→ The problem
The answer must be every line of the data that holds the word "carrier".

→ Excerpted records
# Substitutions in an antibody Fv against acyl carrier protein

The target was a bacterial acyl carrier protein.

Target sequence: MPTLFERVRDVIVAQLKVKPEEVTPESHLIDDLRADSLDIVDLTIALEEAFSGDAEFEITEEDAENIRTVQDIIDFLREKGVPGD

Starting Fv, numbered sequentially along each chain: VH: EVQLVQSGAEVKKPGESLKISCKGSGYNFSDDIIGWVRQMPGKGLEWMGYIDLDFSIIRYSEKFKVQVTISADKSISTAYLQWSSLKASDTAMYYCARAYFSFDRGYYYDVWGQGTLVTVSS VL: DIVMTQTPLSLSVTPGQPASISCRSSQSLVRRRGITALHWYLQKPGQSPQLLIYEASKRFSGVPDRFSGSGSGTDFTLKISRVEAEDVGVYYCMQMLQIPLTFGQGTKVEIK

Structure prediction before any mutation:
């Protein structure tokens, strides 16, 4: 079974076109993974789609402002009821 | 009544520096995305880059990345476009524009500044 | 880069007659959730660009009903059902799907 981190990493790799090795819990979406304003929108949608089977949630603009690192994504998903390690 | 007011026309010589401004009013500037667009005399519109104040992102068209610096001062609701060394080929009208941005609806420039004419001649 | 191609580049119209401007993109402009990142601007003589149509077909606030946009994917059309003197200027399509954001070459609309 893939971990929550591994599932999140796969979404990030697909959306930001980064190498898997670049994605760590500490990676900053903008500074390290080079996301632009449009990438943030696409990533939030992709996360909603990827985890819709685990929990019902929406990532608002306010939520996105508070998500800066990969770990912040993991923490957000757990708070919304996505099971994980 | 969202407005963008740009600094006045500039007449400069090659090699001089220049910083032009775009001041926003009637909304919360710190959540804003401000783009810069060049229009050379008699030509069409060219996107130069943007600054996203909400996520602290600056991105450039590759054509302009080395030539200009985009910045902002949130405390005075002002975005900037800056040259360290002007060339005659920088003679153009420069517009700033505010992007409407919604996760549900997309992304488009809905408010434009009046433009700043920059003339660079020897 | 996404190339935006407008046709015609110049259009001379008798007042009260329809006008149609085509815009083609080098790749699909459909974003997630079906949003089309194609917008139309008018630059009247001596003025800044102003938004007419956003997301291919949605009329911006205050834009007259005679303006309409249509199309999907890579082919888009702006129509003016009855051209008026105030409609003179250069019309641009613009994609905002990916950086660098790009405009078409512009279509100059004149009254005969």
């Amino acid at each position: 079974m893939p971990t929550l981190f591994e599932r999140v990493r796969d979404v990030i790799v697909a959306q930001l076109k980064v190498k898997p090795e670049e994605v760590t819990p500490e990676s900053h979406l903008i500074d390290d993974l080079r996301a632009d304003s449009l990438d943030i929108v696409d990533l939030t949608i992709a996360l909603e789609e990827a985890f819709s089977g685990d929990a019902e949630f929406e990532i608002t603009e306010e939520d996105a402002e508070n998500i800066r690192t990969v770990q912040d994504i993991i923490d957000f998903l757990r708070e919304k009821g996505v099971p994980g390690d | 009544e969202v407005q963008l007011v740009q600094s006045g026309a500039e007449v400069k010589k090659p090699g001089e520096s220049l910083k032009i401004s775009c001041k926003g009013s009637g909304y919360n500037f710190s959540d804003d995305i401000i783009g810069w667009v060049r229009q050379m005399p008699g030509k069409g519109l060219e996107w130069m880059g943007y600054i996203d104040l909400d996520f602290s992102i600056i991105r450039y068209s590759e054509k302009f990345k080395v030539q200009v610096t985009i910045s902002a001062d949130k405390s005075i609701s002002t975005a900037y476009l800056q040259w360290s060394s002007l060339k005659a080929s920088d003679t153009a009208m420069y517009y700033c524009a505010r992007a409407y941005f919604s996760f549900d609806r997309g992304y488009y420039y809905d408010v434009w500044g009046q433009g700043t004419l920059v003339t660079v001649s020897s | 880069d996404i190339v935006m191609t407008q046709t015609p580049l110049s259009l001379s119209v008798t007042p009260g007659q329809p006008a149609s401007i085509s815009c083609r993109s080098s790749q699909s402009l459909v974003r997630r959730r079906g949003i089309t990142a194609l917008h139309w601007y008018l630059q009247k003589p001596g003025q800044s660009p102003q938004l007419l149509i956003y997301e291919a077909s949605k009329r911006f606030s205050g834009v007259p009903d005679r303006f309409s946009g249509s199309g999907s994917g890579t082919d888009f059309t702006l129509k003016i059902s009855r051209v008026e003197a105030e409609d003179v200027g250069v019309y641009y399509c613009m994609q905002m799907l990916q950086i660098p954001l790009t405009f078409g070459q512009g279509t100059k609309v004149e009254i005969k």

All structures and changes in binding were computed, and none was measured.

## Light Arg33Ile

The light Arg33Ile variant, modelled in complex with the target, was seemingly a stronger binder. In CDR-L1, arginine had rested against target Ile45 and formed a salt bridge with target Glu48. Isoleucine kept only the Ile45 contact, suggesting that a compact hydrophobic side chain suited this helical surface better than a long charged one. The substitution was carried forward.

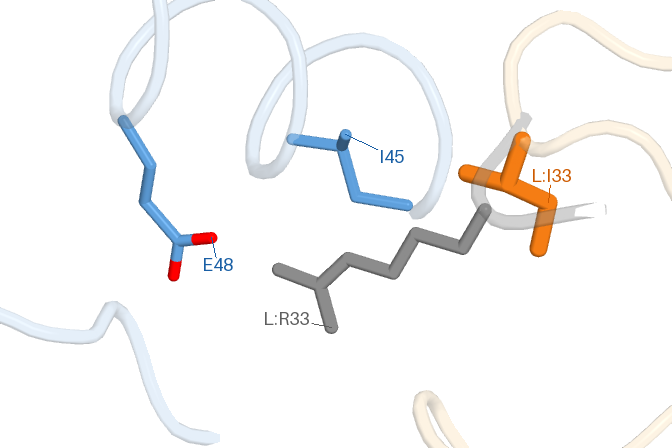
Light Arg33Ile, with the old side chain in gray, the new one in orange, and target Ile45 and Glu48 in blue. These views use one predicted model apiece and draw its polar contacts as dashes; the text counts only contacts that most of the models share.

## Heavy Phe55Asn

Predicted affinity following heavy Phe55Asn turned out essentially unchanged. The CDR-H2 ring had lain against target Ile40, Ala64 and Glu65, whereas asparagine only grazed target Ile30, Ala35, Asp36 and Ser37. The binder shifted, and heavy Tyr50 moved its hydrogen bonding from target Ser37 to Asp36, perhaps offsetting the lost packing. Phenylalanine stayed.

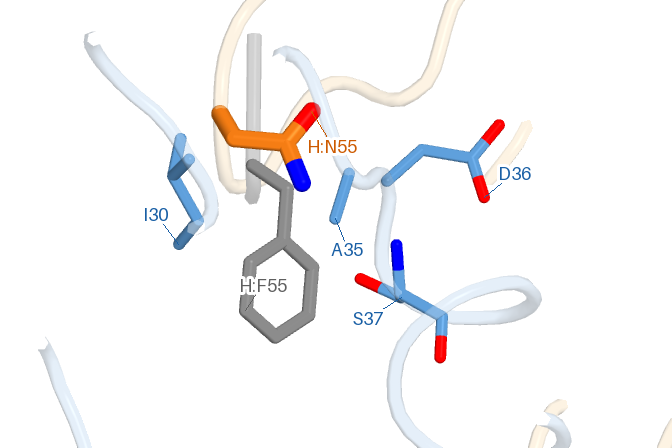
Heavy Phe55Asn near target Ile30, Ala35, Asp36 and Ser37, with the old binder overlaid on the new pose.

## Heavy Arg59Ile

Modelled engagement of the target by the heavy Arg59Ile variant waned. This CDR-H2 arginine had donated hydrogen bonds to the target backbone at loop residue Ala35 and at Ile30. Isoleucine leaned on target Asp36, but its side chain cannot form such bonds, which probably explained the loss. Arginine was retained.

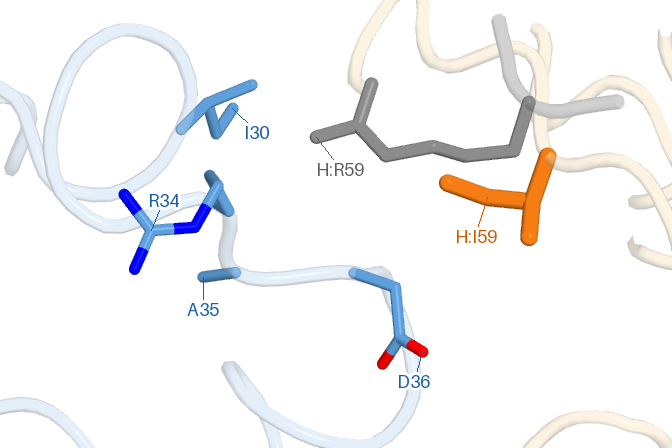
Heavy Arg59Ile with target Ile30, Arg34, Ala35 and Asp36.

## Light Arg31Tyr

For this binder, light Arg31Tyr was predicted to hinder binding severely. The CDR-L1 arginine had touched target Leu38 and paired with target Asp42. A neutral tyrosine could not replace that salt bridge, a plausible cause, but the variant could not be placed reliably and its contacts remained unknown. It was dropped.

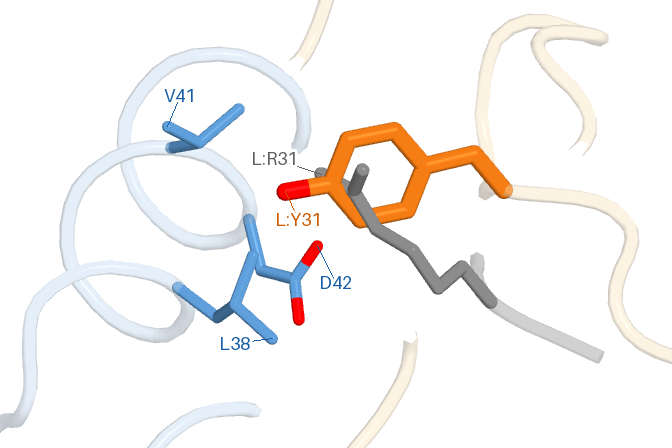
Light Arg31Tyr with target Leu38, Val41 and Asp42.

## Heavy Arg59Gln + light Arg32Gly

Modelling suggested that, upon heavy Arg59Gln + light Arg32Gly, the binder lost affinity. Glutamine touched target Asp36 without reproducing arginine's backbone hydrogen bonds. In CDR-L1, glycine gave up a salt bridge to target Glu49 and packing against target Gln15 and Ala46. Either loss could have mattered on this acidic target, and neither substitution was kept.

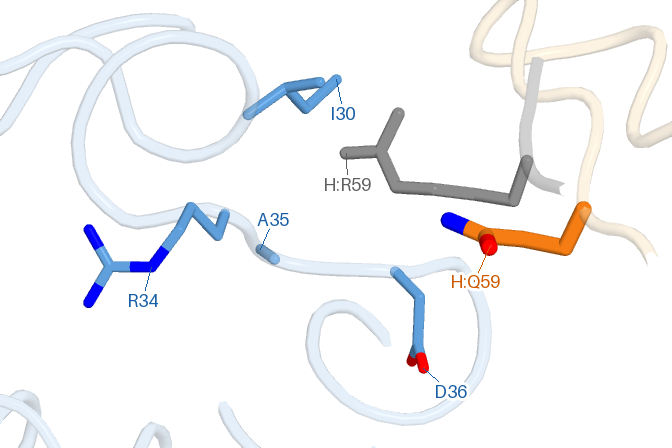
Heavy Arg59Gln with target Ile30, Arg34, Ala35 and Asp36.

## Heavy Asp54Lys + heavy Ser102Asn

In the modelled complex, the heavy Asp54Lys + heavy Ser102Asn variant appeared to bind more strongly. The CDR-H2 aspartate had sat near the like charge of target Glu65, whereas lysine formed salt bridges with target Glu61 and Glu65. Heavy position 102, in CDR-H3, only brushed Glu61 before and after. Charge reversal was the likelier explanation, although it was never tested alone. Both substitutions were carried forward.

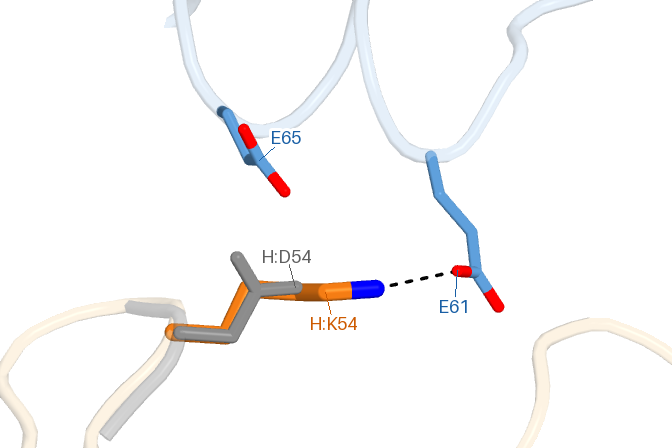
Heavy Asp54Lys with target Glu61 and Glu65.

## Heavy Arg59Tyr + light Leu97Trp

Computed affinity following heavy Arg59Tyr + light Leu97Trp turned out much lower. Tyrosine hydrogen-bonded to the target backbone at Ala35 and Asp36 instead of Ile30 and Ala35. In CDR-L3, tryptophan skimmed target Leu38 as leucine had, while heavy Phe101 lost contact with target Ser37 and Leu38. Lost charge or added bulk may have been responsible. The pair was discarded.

→ Your solution
# Substitutions in an antibody Fv against acyl carrier protein
The target was a bacterial acyl carrier protein.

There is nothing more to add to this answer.